The conservative wing objected to the dismissal of property rights. The liberals focused on egregious fines. But despite their different reasonings, the members of the U.S. Supreme Court unanimously found in favor of a woman who got nothing when the government seized her condo because of $2,300 worth of unpaid property taxes and pocketed all proceeds from the sale, far more than the woman owed.
And you thought the high court’s justices didn’t agree on anything.
The court’s decision, announced May 24, involved the case of Hennepin County v. Geraldine Tyler. The justices correctly dismissed an egregious argument from the Minnesota county that it fell to the elderly woman to better protect her one-bedroom condo from official thieves.
Nonsense, declared Chief Justice John Roberts, who wrote that while the county had the right to sell Tyler’s condo to recover what it was owed, it should have returned the outstanding balance from the sale to the owner. Since it did not, the justices said, the woman suffered a violation of her constitutional rights.
Minnesota is among just 13 states that allow the practice of grabbing the full sales price of private property for even a small outstanding government debt. What other state is on that shameful list? Illinois.
It’s time for reform, given that the Supreme Court has essentially served notice on the illegality of the practice.
According to Illinois law, any time a property goes into chronic default, a so-called tax sale occurs. That means, a “tax buyer,” usually a hedge fund, private equity group or a similar entity, swoops down and “purchases” the debt, paying the debt owed to the government and in return obtaining a lien on the property.

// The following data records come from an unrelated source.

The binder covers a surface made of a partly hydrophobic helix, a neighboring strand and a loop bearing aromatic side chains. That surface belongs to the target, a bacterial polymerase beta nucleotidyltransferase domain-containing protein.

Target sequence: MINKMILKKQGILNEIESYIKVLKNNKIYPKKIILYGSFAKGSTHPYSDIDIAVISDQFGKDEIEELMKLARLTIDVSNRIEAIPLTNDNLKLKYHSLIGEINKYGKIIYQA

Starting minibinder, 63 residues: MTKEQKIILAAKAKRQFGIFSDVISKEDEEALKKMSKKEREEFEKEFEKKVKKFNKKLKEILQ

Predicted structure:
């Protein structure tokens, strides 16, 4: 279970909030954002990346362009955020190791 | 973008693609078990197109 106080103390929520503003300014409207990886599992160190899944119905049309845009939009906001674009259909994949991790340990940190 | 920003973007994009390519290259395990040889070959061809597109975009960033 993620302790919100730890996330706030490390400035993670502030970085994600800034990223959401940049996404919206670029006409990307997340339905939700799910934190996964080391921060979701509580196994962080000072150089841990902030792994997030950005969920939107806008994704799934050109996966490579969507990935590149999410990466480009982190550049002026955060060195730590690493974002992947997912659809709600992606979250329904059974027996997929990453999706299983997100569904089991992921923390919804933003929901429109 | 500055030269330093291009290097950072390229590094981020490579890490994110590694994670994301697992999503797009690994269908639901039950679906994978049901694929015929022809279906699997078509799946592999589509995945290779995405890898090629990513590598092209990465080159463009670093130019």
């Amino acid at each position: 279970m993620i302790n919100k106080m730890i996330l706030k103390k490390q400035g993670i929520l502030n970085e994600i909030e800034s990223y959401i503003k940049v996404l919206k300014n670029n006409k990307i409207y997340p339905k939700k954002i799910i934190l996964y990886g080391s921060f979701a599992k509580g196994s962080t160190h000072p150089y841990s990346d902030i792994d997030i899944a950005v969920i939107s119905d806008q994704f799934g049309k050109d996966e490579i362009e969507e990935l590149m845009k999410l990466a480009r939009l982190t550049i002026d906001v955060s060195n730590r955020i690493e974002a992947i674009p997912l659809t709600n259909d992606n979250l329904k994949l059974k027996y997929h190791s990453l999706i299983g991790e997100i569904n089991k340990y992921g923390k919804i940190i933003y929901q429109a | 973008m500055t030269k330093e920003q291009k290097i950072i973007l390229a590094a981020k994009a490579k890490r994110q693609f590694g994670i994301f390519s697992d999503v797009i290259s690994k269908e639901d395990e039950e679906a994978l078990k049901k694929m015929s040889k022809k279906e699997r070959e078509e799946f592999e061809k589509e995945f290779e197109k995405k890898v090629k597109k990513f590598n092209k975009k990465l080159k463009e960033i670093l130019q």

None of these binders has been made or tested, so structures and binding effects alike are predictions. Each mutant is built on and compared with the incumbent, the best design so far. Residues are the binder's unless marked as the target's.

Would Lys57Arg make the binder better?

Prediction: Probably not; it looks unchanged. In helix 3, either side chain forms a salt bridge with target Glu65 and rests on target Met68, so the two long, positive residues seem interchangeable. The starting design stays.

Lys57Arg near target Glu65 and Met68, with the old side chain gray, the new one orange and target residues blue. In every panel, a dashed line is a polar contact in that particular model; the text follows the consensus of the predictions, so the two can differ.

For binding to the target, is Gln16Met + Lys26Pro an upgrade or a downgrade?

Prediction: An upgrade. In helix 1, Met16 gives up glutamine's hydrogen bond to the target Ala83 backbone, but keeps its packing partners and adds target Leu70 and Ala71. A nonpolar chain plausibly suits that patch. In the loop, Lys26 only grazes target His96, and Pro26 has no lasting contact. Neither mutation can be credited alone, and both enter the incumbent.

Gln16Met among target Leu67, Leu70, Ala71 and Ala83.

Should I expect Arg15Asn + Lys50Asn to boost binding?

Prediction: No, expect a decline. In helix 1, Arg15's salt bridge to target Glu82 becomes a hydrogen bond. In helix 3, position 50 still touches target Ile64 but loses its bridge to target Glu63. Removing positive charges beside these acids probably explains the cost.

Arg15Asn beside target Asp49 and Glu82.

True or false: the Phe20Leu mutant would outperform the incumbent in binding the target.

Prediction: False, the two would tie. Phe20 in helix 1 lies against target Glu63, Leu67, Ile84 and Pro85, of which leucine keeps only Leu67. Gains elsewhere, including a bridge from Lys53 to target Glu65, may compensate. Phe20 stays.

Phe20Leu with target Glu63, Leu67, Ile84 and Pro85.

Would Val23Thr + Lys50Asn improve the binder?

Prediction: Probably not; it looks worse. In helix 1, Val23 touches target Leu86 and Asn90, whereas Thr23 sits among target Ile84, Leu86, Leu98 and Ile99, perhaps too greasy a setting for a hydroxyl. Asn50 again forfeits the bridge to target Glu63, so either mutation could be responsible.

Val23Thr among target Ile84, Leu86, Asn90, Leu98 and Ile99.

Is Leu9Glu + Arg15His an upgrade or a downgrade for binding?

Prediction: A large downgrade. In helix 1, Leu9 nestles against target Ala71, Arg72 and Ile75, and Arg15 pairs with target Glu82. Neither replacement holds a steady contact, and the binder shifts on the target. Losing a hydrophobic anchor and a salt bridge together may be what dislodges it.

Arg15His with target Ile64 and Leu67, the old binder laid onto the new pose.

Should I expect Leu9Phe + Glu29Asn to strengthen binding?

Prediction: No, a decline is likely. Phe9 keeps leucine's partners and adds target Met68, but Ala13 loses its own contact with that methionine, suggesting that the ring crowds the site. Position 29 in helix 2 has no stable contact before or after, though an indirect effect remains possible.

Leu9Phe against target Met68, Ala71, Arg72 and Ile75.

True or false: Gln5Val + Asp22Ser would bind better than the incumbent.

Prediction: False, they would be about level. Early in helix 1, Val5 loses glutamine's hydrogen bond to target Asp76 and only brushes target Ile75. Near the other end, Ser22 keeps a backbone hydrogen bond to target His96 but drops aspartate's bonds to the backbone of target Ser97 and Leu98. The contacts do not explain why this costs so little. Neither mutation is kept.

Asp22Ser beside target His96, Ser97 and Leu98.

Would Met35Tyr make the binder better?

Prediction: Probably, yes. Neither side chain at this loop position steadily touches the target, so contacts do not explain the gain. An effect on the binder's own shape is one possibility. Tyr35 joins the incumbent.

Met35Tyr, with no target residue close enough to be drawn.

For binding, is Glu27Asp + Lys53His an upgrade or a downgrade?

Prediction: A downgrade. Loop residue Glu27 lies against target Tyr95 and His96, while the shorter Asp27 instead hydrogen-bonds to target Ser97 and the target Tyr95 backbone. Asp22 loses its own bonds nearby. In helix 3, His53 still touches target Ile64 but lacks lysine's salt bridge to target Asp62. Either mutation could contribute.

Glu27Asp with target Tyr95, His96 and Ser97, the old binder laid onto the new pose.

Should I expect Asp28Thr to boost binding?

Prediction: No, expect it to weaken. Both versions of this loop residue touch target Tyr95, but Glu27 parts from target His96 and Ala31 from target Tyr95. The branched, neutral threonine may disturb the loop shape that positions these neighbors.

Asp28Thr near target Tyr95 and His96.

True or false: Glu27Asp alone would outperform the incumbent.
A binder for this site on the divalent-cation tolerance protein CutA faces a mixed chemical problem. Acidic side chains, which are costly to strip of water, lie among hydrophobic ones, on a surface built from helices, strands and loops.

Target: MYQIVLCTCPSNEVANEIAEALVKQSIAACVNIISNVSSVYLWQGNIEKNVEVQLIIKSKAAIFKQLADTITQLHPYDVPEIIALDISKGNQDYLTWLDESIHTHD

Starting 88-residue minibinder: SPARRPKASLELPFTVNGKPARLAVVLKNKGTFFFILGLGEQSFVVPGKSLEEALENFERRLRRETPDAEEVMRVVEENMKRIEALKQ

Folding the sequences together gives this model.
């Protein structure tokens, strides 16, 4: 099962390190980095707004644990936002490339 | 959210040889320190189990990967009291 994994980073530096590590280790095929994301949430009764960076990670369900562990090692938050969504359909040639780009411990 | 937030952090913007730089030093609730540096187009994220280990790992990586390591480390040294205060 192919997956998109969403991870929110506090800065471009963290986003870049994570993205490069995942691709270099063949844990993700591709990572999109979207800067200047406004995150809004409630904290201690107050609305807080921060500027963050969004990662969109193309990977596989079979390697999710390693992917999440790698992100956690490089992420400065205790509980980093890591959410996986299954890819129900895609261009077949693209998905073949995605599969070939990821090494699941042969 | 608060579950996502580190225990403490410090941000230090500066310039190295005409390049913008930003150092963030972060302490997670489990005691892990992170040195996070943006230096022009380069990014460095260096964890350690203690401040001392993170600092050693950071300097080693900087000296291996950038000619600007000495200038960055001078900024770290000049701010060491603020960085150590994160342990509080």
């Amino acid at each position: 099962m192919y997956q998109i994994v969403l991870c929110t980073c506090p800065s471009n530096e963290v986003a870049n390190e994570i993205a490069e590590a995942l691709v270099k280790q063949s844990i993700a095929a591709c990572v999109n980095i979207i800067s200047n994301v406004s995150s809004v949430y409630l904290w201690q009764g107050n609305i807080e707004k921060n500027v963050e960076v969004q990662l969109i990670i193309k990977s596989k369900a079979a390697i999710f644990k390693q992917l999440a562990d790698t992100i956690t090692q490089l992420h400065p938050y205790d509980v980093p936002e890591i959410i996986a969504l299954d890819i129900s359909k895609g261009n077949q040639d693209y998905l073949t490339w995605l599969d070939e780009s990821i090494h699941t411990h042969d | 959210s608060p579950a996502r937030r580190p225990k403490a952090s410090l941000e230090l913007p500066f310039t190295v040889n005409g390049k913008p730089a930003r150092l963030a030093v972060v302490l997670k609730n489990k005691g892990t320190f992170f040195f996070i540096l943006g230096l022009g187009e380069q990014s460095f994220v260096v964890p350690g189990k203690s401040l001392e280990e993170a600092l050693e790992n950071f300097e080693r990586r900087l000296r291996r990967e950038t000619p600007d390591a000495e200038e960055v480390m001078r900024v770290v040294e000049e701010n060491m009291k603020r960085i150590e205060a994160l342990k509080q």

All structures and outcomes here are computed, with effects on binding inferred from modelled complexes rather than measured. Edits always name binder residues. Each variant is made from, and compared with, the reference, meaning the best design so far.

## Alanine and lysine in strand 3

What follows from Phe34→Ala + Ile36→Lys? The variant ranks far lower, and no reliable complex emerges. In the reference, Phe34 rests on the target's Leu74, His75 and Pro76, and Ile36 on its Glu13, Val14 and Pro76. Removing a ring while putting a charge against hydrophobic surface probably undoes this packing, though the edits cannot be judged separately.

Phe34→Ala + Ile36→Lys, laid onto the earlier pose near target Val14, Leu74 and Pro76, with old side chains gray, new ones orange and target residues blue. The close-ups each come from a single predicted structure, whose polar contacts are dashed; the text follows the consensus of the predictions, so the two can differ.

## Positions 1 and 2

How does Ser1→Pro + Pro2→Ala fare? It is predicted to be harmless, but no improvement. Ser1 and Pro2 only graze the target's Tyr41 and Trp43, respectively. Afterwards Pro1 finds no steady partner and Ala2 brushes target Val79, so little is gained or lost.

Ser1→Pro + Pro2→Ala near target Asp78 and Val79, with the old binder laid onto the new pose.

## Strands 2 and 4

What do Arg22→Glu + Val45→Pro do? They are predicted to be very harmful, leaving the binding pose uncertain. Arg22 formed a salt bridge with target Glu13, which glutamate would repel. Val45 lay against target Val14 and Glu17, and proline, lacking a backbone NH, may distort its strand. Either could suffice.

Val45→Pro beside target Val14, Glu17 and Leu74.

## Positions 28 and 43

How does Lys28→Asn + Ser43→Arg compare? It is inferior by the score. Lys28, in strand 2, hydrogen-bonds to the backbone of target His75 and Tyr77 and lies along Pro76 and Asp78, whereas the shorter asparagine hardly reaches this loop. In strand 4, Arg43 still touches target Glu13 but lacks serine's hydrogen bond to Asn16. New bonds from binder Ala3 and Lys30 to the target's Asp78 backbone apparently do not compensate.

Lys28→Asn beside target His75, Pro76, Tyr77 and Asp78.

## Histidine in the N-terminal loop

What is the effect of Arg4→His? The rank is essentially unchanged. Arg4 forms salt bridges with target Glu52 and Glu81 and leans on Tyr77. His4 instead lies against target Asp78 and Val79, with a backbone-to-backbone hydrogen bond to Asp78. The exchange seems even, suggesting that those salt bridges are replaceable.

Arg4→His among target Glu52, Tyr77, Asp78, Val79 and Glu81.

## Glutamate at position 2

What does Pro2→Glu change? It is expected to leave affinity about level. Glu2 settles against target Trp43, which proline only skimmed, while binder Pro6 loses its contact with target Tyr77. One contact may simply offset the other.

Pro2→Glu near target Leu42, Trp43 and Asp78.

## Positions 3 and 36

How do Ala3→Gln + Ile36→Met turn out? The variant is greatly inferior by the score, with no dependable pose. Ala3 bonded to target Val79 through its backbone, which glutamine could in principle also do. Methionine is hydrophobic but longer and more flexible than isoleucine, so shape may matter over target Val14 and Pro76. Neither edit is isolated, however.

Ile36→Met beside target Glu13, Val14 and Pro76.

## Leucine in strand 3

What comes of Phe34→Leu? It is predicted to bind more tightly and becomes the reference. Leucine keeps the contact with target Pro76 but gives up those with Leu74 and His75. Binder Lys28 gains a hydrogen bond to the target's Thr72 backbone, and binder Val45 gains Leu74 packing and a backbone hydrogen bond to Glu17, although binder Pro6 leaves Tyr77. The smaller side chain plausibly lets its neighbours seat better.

If the owner gets into a position where they can pay their bills, they have the chance, for a certain period, to pay off the private buyer and get back their property. If not, the “tax buyer” gets to own the whole shebang.
In some cases, debtors haven’t known about the debt. A deeded parking space might have a different tax identification number, unknown to the owner, or the mail may have stopped being delivered. Or an owner may have fallen ill.
It sure looks to us like the Supreme Court justices just vacated the legality of doing business that way.
Sure, no doubt Illinois lawyers will likely claim that private buyers are procedurally different, but it is hard to argue this Illinois practice does not violate the same constitutional rights of the debtor that the high court just upheld in Minnesota.
And wait. In Illinois, it’s been worse.
Those hedge funds long ago figured out a way to make money even if the debtor is likely to pay them off. This practice has involved finding some kind of minor mistake in the listing (say a bathroom listed as full when It really is a half) and then claiming a “sale in error,” which gives the vultures the right to get their money back.
Fair enough? In theory. But the buyer also typically claims interest on their purchase price, which has been accruing to them at the generous rate of 12% per year. Are you getting 12% on your savings? Didn’t think so.
Unsurprisingly, investors have exploited this loophole, scouring listings for errors even before they buy them and then siphoning off taxpayers’ money. According to Cook County Treasurer Maria Pappas, this scheme has cost Cook County taxpayers at least $27.7 million.
Pappas is a reform-minded treasurer and she has built a savvy brain trust in her office (including former reporters) that has studied and had demonstrable success in changing some of these scams. That’s the most appropriate word, given that the tax buyers had a hand in the original crafting of the initial procedures.
Pappas’ Property Tax Equity Legislation, passed by the General Assembly on May 24, is a big step in the right direction, cutting the interest rate owed on delinquent property taxes by both homeowners and businesses to a less onerous 9%, saving taxpayers millions of dollars. Pappas also told us that her new rules will make it harder to claim sales in error. Other changes in the bill also should make it easier to move abandoned residential properties back onto the tax rolls (a crucial matter when it comes to neighborhood revitalization).
The bill also makes changes to Cook County’s archaic, biennial scavenger sale, which dates back to the 1940s. It’s a notorious nexus for private profiteering, and has impeded governments from taking control of properties for the good of the communities they serve.
Good for Pappas and her team for making these impressive changes, but we think this does not go far enough, especially in the light of the Supreme Court decision, which Pappas told us she and her team still are studying.
Illinois should remove private tax buyers from the whole process. Governments should retain the right to sell delinquent properties to recover what is owed to them, and they similarly should still be able to charge reasonable fees to cover all taxpayers’ costs and provide a fair disincentive to scofflaws.
But they should then return the balance from the sales to the property owners, in accordance with the Supreme Court directive, and then take control of the properties for the public good.
That’s government’s job. No need for hedge funds to be involved.